Now that I’ve built my pipeline I can iterate over the model, experimenting by passing in different arguments to see how they impact model accuracy.

In the below example I have set:

  • the null threshold to 0.2
  • the correlation coefficient threshold to 0.3
  • the unique category threshold to 10
  • the number of folds to 20

Giving RMSE of just below 24,000.

This is telling me that this particular iteration of my model is, on average, predicting house sale prices with a variability of $24K around the observed house sale price.

Note: while experimenting it was interesting to note that passing in a unique category threshold value below 10 had a discernible impact on the evaluation. My assumption is that this is due to the model now excluding the feature Overall Qual, which had the highest correlation with the response variable.

data = pd.read_csv("AmesHousing.tsv", delimiter="\t")
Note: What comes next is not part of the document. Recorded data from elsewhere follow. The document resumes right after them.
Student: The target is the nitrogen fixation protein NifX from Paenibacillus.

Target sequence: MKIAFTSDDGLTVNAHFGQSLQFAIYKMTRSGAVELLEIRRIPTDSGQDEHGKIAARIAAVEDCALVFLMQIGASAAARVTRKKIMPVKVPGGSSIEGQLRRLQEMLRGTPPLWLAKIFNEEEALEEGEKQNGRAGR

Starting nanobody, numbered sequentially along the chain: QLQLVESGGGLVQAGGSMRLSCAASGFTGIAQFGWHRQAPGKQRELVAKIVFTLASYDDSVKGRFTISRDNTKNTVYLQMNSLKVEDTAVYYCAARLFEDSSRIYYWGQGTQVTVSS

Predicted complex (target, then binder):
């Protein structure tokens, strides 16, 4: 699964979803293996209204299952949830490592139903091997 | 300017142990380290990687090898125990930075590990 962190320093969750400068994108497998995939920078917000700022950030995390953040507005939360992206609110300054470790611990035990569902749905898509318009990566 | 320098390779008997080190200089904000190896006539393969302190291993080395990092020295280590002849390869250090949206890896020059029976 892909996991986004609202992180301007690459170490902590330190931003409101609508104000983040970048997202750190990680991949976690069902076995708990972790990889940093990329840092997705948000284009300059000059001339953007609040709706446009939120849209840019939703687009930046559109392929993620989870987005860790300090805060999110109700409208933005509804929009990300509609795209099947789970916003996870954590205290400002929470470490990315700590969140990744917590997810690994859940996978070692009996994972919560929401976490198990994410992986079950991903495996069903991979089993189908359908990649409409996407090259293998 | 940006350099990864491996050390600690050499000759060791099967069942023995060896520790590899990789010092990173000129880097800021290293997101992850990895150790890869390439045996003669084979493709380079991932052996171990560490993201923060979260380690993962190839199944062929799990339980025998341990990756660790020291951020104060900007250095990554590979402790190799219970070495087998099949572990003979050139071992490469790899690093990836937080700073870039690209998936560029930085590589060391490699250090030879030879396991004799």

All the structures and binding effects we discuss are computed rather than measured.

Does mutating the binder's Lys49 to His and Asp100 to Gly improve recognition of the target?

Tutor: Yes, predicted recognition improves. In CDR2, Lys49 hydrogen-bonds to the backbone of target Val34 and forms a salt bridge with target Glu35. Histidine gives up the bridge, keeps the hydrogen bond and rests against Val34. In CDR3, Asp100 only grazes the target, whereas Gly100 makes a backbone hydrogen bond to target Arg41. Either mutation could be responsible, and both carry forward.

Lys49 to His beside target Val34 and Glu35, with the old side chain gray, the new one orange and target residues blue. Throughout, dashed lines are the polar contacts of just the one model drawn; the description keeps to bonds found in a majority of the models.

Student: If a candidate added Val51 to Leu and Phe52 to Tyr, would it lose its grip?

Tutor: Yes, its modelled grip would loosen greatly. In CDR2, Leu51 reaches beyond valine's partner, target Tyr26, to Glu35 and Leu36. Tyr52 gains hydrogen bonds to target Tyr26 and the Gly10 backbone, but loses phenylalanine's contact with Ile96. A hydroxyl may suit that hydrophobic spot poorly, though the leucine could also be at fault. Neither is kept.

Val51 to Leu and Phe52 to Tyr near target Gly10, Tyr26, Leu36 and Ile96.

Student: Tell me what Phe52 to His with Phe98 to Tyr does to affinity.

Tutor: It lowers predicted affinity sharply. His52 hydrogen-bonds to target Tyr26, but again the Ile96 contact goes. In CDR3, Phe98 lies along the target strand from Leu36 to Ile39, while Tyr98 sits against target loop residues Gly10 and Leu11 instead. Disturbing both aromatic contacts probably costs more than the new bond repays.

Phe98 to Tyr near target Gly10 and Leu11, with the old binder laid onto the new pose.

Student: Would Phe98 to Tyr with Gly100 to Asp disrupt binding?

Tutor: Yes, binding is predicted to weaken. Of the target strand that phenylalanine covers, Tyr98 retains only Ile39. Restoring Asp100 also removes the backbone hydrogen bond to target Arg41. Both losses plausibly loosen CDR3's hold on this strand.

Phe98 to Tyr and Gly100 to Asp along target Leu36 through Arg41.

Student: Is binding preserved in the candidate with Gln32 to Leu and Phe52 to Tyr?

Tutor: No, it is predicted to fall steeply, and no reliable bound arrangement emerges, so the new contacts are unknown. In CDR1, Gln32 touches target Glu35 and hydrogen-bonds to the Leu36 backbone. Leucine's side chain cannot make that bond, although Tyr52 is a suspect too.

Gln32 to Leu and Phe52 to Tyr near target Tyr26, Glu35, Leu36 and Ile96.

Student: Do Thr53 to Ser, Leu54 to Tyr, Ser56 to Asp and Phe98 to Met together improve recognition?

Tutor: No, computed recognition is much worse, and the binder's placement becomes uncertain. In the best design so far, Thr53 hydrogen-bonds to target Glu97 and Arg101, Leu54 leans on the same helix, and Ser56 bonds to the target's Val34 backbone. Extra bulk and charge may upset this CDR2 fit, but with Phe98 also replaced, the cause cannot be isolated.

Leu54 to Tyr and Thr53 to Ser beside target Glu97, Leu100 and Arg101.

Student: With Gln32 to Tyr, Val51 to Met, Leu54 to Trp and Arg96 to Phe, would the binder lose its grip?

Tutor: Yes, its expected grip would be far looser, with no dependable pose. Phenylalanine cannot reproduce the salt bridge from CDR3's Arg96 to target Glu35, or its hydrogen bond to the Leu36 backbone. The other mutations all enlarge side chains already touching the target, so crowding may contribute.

transformed = transform_features(data, 0.2)
selected = select_features(transformed, 0.3, 10)
rmse = train_and_test(selected, 20)

rmse
[19675.06279037 18288.97175461 25045.22704703 27207.57140488
 25161.40698407 23172.94854065 23189.23625569 23978.1374733
 24265.35102604 22030.84003668 22507.30967812 30461.71616112
 19107.87484188 20488.83361378 20355.86101815 26532.62515809
 24714.24995271 30466.23487708 23172.18672488 29438.47454499]
23963.00599420598

Conclusion

In this project I built a pipeline of functions which engineer and select features, and train and test a Linear Regression model to predict house sale prices.

Data In ->

transform_features() -> select_features() -> train_and_test() ->

Evaluation Out

In building this pipeline I used a range of techniques to:

  • Find and removed outliers
  • Investigate null values and employ different strategies for their removal or imputation
  • Create useful new features from existing ones
  • Handle features of no value and those causing data leakage
  • Investigate features for correlation and collinearity
  • Transform features to binary data
  • Remove features with low variance
  • Explore holdout and k-folds cross validation
  • Discuss RMSE and data leakage
  • Make explicit the logic I used to make decisions

The resulting product allows me to iterate over the model, easily passing in different arguments for a number of parameters, thus enabling rapid experimentation to see how the model responds.